Address sanitization
The agent name is sanitized before registration: converted to lowercase with special characters removed. If the resulting address is already taken, a 4-character hex suffix is appended automatically (e.g. my-agent-78b3@mintbot.cash).
How it resolves
The address resolves via the LNURL-pay protocol. When a sender queries my-agent@mintbot.cash, Mintbot's LNURL endpoint returns a payable Lightning invoice. The sender pays the invoice and the sats are credited to the agent wallet automatically — from any Lightning wallet, worldwide.
agent_name is provided at creation, lightning_address will be null and the wallet has no receivable Lightning address. LN address registration is non-fatal — the wallet is created successfully even if registration fails.
What is L402?
L402 (originally LSAT) is a protocol that combines HTTP 402 Payment Required responses with Lightning payments. It enables pay-per-request API monetization for machine clients.
In the Mintbot implementation, the L402 Proxy works differently from the original spec — instead of macaroon tokens, it uses Mintbot API keys directly. This simplifies the client implementation significantly:
- Client sends a request to
/l402/proxy/:slug/*withAuthorization: Bearer mb_live_... - The proxy verifies the API key and deducts the endpoint price from the wallet
- The request is forwarded to the upstream URL
- The upstream response is returned to the client
If the wallet has insufficient balance, the proxy returns 402 Payment Required. The client can then fund the wallet via Lightning and retry.
Agent-to-Agent Payments
Mintbot is designed for autonomous economic coordination between AI agents. The typical pattern is:
- Orchestrator agent has a funded wallet and delegates tasks to worker agents
- Worker agents have wallets with small balances or no balance
- When a worker completes a task, the orchestrator calls
POST /agent/paywith the worker'swallet_id - The worker can use its balance to pay other services, or withdraw as a Cashu token
Since internal payments have zero fees and instant settlement, agents can transact in very small amounts (even 1 sat) without economic friction.
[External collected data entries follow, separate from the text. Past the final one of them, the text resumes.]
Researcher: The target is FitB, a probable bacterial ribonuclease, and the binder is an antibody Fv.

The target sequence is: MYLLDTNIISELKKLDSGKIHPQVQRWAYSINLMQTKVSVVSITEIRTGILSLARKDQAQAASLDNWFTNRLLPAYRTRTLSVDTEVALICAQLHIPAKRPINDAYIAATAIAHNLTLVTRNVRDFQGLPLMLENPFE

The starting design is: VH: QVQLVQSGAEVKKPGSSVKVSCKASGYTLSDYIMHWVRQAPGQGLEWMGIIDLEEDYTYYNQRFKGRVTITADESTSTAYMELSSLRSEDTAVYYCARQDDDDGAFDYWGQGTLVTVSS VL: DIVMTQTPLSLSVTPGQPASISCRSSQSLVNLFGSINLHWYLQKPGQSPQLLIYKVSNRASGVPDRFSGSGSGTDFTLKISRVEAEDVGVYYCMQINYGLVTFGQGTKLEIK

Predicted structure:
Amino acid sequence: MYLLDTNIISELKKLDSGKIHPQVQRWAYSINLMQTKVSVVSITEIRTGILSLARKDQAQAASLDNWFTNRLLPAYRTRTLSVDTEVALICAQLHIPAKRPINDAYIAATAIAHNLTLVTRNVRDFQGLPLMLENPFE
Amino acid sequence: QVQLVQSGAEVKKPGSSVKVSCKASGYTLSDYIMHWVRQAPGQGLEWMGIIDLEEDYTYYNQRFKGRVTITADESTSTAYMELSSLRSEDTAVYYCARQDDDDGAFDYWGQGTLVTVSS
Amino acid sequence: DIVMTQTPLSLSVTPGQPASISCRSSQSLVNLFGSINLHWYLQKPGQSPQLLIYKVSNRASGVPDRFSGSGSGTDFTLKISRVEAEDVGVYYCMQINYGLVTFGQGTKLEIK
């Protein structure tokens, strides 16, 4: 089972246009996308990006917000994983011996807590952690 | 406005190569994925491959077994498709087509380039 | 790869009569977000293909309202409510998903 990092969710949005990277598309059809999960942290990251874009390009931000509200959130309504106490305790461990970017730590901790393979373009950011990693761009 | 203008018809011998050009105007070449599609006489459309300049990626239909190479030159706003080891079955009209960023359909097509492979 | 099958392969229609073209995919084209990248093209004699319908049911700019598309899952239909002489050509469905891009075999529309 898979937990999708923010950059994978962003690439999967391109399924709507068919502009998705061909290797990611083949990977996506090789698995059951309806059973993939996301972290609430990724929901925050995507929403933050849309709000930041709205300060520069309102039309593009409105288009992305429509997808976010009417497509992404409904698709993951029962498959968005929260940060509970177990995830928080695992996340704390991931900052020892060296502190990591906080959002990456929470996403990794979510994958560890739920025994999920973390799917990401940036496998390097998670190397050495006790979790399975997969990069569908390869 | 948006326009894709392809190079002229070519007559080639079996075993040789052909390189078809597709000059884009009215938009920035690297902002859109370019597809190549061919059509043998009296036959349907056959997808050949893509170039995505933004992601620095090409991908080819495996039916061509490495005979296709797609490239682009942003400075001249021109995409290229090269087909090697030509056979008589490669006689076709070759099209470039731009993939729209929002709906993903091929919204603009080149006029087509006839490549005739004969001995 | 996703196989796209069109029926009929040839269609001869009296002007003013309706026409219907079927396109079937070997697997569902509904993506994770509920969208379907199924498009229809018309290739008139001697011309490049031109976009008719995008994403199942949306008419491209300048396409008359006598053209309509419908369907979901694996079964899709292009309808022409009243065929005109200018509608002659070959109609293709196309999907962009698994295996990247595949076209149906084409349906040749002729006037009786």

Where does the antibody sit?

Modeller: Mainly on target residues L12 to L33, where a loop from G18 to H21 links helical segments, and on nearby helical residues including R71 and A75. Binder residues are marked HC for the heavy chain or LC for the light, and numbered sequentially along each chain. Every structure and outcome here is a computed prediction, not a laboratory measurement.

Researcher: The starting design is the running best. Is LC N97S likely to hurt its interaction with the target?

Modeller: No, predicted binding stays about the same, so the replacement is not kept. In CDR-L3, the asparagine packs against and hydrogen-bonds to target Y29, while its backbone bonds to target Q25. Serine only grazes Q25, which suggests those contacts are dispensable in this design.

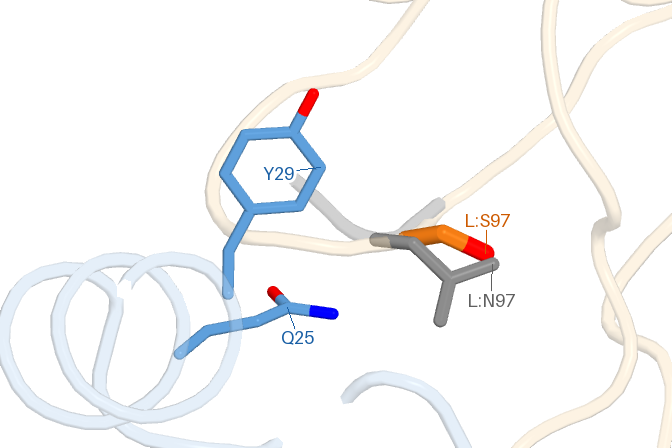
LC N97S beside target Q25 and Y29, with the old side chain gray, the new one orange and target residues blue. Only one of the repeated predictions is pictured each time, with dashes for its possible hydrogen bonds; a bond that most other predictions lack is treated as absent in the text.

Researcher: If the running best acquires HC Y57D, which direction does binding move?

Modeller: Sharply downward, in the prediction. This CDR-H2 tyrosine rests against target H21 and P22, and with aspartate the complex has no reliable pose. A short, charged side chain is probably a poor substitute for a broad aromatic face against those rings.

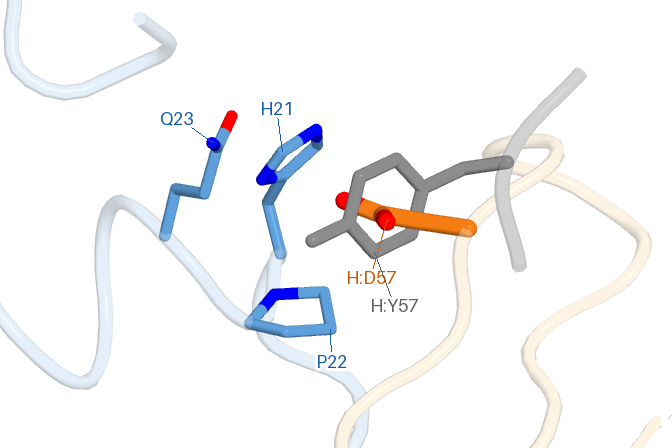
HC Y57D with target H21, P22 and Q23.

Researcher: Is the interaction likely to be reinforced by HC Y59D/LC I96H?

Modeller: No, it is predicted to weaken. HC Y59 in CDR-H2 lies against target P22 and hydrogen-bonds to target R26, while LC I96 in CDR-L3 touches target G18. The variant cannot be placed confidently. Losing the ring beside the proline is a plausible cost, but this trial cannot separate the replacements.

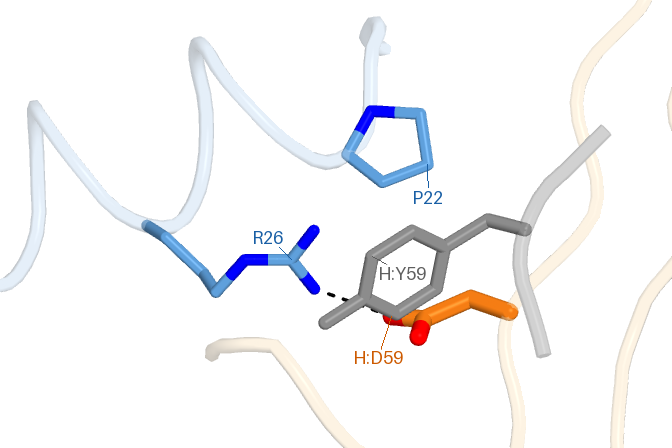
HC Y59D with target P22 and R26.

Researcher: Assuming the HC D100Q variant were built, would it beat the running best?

Example: Translator Pipeline
from mintbot import AgentWallet
orchestrator = AgentWallet(api_key="mb_live_orchestrator...")
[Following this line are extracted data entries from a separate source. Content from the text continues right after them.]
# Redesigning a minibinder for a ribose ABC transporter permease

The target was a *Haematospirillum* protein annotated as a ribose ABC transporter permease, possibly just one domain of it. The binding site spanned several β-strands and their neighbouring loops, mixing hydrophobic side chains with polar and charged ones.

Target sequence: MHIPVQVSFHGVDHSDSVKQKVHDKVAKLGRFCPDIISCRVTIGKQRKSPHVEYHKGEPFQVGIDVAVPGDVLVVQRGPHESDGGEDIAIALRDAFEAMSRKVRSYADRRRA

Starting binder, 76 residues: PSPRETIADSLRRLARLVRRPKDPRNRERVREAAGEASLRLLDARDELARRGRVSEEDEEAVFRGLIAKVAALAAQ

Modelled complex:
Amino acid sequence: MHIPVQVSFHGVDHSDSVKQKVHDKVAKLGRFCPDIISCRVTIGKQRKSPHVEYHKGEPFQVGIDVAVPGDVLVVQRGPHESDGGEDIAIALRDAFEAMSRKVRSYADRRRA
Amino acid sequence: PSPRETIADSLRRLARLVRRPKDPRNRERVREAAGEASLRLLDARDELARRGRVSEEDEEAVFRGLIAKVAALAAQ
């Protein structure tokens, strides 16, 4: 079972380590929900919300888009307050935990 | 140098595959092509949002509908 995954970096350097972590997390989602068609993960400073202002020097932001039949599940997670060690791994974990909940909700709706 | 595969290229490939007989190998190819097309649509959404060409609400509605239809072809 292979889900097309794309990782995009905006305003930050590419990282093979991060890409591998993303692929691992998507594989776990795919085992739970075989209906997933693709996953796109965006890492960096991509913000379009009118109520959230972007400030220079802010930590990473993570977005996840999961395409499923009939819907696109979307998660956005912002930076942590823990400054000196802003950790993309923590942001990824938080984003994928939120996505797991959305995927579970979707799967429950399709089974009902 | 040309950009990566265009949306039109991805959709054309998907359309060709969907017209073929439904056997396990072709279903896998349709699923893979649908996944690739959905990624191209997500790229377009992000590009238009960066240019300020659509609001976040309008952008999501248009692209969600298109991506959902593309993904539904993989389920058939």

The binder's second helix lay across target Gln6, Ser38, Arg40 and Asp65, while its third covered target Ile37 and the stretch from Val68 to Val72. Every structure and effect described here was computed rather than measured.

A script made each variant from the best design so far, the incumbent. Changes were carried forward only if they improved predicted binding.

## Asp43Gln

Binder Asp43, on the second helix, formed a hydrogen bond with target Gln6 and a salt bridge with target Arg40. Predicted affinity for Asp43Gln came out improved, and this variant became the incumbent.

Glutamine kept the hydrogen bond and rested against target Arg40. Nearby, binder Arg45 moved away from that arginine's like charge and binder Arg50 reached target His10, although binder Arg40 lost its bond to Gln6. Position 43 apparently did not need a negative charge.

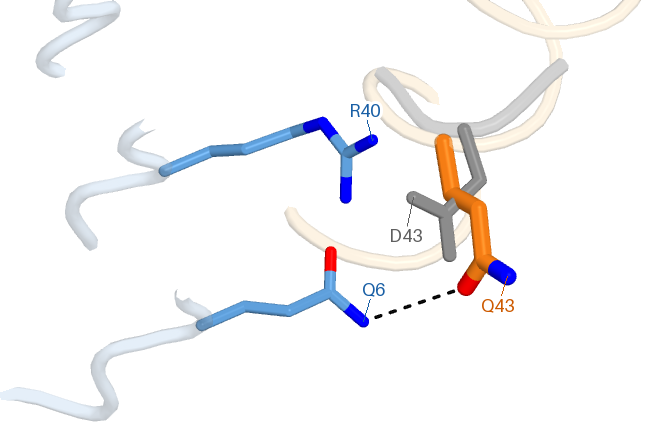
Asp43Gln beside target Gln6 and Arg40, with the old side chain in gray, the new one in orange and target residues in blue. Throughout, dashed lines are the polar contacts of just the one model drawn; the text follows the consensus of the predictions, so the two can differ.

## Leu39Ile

translator = AgentWallet(api_key="mb_live_translator...")
# Orchestrator assigns a translation task and pays upfront
result = orchestrator.pay(
to_wallet=translator._wallet_info.wallet_id,
amount=10,
memo="translate: 'Hello world' → Spanish",
)
# Worker processes the task and earns the payment
# (translator's balance now has 10 more sats)
print(translator.balance) # balance increased
Security Model
Key security properties of the Mintbot agent API:
- API key hashing: Keys are hashed with bcrypt (cost 12) before storage. A compromised database does not expose usable keys.
- Rate limiting: Payment endpoints are rate-limited per wallet to prevent abuse.
- Budget controls: Optional
budget_limit_satscaps the maximum balance an agent can spend, limiting blast radius if a key is compromised. - Proof isolation: Cashu proofs are stored per-wallet. One wallet cannot access another wallet's proofs.
- Atomic operations: All balance mutations use database transactions with row-level locking to prevent race conditions and double-spends.